Safe-haven 10-year German bond yields fell 1 basis point to -0.54%. Italian 10-year bond yields were unchanged at 1.81%  after falling to a near 10-day low at 1.79% earlier in the session.

"Swings in risk appetite after yesterday's Mr. Powell's cautious tones and more in general related to the developments of lockdown measures will remain an important driver," UniCredit's analysts told clients, citing a light data calendar on Thursday. U.S. Federal Reserve Chairman Jerome Powell warned of the worst recession since World War Two on Wednesday.

The European Central Bank released its latest economic bulletin, where it reiterated the message that it stands ready to do everything necessary to support the euro area during the coronavirus crisis.
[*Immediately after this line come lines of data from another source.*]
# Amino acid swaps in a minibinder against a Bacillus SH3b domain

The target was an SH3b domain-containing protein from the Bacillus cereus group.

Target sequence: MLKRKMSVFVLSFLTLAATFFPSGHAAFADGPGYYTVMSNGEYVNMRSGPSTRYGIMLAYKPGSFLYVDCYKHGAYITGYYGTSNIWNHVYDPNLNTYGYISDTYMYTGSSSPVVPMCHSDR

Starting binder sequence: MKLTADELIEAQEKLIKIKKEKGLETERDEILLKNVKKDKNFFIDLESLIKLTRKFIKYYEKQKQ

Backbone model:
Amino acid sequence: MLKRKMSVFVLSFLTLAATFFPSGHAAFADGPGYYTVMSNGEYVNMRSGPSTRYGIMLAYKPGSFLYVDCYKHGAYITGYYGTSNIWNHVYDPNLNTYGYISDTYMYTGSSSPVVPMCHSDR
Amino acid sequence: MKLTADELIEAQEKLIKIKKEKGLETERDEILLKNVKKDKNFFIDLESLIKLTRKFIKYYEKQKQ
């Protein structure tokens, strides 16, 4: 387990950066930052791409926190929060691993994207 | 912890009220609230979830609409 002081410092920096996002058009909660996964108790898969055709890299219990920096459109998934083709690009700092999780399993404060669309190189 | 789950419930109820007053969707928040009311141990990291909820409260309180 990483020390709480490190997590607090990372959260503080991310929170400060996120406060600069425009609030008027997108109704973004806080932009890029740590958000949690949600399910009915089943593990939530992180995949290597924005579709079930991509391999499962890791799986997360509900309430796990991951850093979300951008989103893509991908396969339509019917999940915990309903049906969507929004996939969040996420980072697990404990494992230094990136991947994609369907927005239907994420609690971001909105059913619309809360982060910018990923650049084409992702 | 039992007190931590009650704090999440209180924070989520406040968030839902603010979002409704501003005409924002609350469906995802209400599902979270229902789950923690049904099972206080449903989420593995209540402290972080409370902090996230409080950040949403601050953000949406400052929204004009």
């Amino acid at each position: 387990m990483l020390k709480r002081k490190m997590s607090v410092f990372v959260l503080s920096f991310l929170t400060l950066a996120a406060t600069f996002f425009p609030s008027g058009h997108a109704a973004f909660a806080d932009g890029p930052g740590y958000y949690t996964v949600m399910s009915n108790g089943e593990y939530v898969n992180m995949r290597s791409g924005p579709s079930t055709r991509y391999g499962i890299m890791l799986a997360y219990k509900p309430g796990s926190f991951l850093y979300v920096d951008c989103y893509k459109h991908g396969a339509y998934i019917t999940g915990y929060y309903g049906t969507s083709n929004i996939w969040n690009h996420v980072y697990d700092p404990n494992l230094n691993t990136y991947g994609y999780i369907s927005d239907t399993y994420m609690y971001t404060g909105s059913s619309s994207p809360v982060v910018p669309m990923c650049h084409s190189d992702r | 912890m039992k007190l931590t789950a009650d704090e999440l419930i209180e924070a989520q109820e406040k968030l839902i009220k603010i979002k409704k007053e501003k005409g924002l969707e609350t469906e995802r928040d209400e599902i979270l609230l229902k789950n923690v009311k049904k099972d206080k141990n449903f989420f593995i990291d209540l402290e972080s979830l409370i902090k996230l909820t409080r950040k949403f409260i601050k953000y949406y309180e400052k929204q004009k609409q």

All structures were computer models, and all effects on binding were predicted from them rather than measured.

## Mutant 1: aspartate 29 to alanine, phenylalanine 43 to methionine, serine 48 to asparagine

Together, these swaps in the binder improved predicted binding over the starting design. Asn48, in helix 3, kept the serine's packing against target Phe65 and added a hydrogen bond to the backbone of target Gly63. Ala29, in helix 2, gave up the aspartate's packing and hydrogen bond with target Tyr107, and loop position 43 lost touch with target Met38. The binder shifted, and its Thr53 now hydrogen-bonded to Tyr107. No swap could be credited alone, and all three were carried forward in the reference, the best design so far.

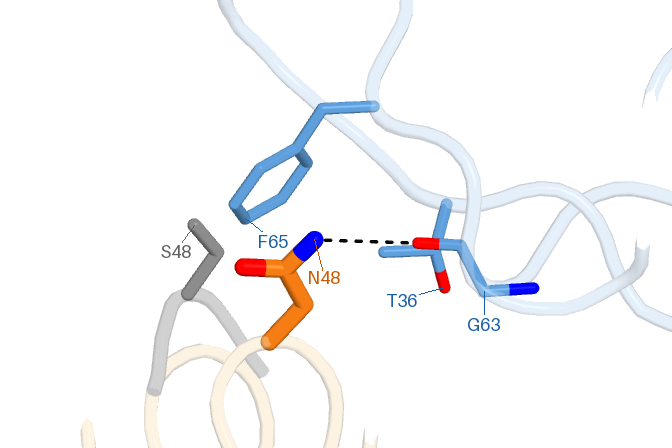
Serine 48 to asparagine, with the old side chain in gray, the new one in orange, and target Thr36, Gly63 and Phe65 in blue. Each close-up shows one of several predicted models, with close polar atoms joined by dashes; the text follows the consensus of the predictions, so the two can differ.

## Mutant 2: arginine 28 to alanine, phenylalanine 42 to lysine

It said it is fully prepared to increase the size of its emergency bond purchases and adjust their composition by as much as necessary and for as long as needed.

Germany's constitutional court last week gave the ECB three months to explain the proportionality of its bond purchases or risk losing Germany's Bundesbank as a participant in the programme.

Analysts are also expecting the release of the tax intake forecast of the German government's tax experts.

Germany's federal and state governments are likely to get about 100 billion euros less in tax revenues this year than previously estimated and the deficit is likely to reach 300 billion euros by 2024, the newspaper Bild reported on Monday.

No increase in taxes or contributions are being planned to finance the costs of dealing with the coronavirus, Chancellor Angela Merkel said on Wednesday.

Merkel also said that Germany would act wisely in response to the court ruling against the ECB's flagship stimulus programme and would use the decision as impetus to drive closer euro zone economic policy coordination.

ECB policymaker Luis de Guindos is also scheduled to speak later in the session and is expected to reiterate the message that the ECB is ready to provide more stimulus if necessary.

In the primary market, Ireland sold 1.5 billion euros of nine and 30-year bonds in an auction on Thursday.